● ACTIVITY:
What lines of the data below hold the string "side"? Copy each one.

● MATERIAL SUPPLIED:
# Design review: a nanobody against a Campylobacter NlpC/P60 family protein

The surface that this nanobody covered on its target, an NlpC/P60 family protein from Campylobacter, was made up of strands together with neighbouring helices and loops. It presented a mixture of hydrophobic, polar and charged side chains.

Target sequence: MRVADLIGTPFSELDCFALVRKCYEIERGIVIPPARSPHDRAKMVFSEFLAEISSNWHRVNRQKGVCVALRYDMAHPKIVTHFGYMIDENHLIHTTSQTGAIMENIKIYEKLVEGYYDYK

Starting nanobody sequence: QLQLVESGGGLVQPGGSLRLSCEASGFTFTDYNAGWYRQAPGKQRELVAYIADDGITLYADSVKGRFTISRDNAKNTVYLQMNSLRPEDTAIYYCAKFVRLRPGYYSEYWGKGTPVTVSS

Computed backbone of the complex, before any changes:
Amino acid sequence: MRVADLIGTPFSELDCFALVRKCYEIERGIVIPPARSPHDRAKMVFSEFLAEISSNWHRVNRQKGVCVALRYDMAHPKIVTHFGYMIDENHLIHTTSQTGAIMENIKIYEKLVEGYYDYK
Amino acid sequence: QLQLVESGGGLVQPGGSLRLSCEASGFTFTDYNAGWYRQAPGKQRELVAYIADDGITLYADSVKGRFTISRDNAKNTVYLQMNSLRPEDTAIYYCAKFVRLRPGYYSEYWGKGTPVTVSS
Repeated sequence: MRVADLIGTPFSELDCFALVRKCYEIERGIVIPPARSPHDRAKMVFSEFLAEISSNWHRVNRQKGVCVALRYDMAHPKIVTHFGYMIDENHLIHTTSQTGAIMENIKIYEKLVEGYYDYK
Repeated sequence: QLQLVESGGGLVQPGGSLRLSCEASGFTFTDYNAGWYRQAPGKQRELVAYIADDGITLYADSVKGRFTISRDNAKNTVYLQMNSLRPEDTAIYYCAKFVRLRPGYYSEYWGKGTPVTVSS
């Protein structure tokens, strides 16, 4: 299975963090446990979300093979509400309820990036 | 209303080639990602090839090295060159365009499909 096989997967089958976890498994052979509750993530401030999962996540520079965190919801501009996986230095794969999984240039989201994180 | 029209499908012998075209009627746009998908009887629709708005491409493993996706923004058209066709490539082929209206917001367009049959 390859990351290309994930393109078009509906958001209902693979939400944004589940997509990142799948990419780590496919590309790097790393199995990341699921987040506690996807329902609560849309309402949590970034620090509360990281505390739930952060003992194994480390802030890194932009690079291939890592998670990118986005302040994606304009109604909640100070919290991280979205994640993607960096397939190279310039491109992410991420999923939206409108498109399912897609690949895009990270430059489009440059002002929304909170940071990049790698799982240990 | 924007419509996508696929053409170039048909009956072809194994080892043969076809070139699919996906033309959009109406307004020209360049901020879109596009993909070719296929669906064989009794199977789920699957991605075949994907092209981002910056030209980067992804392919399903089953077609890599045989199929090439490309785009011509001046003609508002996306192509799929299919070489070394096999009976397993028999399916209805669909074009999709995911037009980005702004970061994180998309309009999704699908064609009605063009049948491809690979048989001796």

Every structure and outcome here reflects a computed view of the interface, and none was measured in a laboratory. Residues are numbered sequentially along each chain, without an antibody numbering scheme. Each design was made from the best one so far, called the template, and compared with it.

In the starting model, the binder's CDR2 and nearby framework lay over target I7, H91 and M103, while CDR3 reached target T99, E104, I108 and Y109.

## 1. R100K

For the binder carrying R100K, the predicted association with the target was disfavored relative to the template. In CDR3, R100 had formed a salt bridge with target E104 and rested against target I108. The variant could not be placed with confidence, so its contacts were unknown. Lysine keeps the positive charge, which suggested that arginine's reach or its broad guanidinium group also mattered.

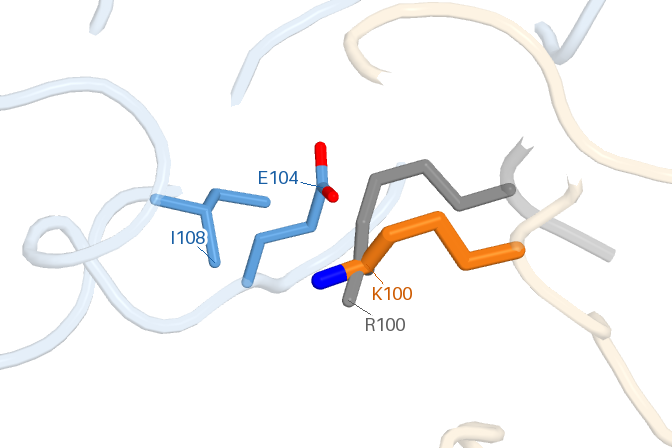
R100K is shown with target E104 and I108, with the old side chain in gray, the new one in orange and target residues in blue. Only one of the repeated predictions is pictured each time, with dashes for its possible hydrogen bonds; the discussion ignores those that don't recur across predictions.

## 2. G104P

● ANSWER BOX:
The surface that this nanobody covered on its target, an NlpC/P60 family protein from Campylobacter, was made up of strands together with neighbouring helices and loops. It presented a mixture of hydrophobic, polar and charged side chains.
R100K is shown with target E104 and I108, with the old side chain in gray, the new one in orange and target residues in blue. Only one of the repeated predictions is pictured each time, with dashes for its possible hydrogen bonds; the discussion ignores those that don't recur across predictions.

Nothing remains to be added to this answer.